L’oeuvre intitulée Point Nemo nous offre un premier ancrage dans ce projet. Le Point Nemo ou pôle maritime d’inaccessibilité est le point le plus éloigné en longitude et latitude de la terre, représenté par une « double carte » que propose l’artiste : une carte conventionnelle juxtaposée à une seconde, réduite à ses seules coordonnées. Si ce travail partage son titre avec celui de l’exposition c’est qu’il se propose comme l’une des clefs de lecture possible.

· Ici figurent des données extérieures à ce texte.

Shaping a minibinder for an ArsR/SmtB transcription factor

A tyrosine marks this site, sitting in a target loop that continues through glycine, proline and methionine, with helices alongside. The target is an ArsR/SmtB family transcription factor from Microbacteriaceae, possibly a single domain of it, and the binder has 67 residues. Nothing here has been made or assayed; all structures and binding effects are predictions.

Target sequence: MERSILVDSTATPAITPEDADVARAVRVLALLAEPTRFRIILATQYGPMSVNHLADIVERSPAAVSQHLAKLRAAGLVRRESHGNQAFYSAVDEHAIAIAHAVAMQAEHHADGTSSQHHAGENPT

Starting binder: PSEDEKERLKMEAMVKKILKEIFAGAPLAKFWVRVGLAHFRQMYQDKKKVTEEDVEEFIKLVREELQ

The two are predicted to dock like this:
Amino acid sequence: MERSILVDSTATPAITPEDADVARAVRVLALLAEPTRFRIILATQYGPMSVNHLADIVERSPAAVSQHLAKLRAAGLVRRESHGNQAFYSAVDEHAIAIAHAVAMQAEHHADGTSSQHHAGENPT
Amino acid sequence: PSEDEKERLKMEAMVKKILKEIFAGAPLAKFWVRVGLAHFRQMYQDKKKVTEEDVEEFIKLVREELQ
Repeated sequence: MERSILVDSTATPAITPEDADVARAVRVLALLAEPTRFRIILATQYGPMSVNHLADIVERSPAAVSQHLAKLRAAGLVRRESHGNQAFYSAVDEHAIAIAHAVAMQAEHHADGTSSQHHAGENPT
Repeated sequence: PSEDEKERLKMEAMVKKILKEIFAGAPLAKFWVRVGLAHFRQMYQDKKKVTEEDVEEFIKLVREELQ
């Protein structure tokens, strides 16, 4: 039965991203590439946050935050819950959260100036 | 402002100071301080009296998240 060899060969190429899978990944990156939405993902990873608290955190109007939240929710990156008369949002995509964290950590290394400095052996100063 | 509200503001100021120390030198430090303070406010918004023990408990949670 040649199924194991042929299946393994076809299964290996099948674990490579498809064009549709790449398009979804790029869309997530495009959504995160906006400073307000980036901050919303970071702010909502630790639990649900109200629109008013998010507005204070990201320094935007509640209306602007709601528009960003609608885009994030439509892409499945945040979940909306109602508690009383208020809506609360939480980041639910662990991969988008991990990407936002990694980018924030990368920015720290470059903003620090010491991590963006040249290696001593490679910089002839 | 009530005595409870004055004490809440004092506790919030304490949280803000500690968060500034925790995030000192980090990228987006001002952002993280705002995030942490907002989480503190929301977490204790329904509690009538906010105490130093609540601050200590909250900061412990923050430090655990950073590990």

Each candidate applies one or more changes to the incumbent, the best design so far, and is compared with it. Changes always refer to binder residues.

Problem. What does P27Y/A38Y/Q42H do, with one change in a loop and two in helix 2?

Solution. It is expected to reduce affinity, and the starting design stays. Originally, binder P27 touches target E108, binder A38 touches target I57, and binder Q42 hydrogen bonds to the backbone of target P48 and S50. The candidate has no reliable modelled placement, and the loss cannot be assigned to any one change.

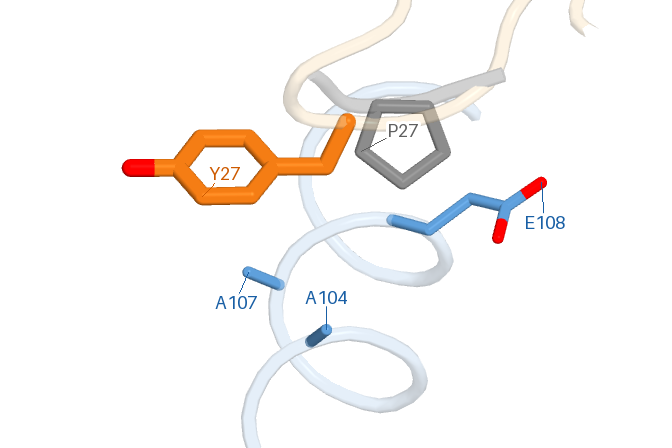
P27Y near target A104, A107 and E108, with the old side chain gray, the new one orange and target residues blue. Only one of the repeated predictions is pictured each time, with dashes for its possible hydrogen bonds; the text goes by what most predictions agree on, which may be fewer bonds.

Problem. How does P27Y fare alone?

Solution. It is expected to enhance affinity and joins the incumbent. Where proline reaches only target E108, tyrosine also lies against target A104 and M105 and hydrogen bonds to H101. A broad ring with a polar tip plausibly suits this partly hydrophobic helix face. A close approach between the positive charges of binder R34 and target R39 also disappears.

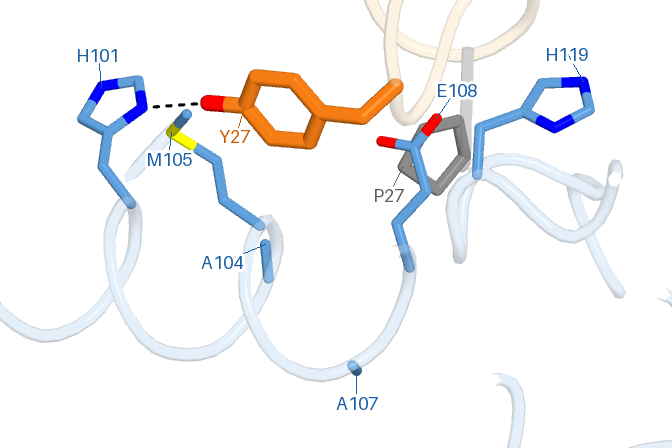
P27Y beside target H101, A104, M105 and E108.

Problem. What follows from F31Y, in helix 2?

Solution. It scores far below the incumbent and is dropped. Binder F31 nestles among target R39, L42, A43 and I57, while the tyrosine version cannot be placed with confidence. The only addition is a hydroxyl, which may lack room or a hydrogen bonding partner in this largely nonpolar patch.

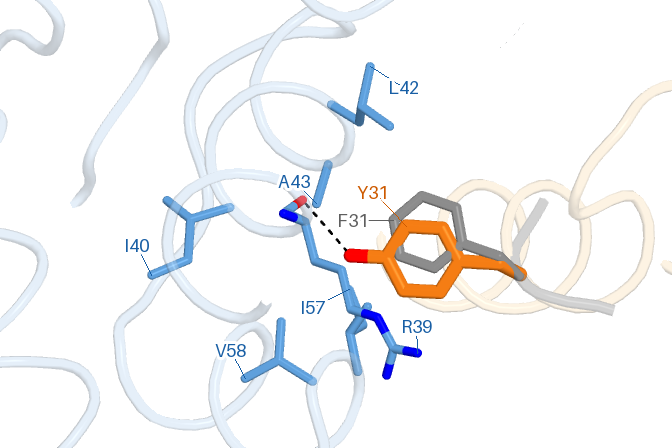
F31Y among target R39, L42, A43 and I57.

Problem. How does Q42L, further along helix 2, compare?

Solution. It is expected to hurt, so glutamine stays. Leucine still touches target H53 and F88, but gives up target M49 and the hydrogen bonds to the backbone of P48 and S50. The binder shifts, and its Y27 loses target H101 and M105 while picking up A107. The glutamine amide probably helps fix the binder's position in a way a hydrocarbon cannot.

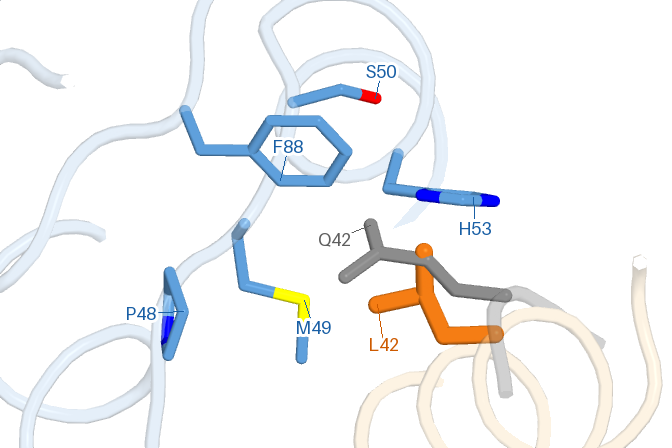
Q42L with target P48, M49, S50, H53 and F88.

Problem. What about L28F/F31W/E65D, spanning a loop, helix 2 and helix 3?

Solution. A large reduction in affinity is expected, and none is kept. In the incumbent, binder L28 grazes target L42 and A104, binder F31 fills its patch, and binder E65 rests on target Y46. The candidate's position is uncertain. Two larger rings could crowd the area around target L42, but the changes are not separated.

Nous retrouvons cette idée d’une carte « a minima » dans la série des marteloires. Elle est composée de grands formats réunissant deux systèmes de cartes issues de deux époques différentes. Il y a d’une part, les grands aplats de bleu peints qui se référent au bleu des cartes qui nous sont contemporaines, et d’autre part le dessin qui est celui d’un marteloire, ou rose des vents, issu du système de navigation de la Renaissance. Les éléments de la carte ainsi réduits sont juste suffisants pour la reconnaître comme telle. Au-delà de la simple fonction cartographique, le bleu qui vient signifier la mer, est aussi une couleur, une vibration. Plus que jamais ici, l’artiste conquiert une dimension sensible.
Dans le second ensemble, les cartes sont aussi présentes comme des vibrations colorées. Sur fond gris sont indiqués les coordonnées géographiques d’îles. Chaque carte ne trouve son sens que dans le nom de l’île : « désespoir », « désolation », « l’inexpressible », etc. Un rapport étrange s’établit entre les coordonnées, qui rendent difficile la possibilité de se projeter dans une réalité sensible et ces noms si riches de signification. Couleur et noms ouvrent par la carte la voie à l’imagination du spectateur. Jean-Yves Jouannais s’exprime dans ce sens lorsqu’il parle du travail de David Renaud : « Le viol et le contrôle cartographique des espaces a pour effet secondaire de créer une infinité de voies de défloraison, de pénétration pour l’imaginaire. ». La dernière série présentée s’intitule Paysage USA 2010, elle reprend les motifs des tenues de camouflage de la Navy. Comme l’artiste, on peut réellement s’interroger sur l’usage militaire et fonctionnel de ce camouflage, sensé dissimuler et porté par des marins un navire. Ce camouflage particulier, un « digi-camouflage » utilisant un pattern de pixels, se trouve biaisé à son tour, par la peinture. Il devient une « sorte de carte » ouvrant au spectateur la possibilité d’un tout autre univers : « L’endroit parfait pour un Snark ! ».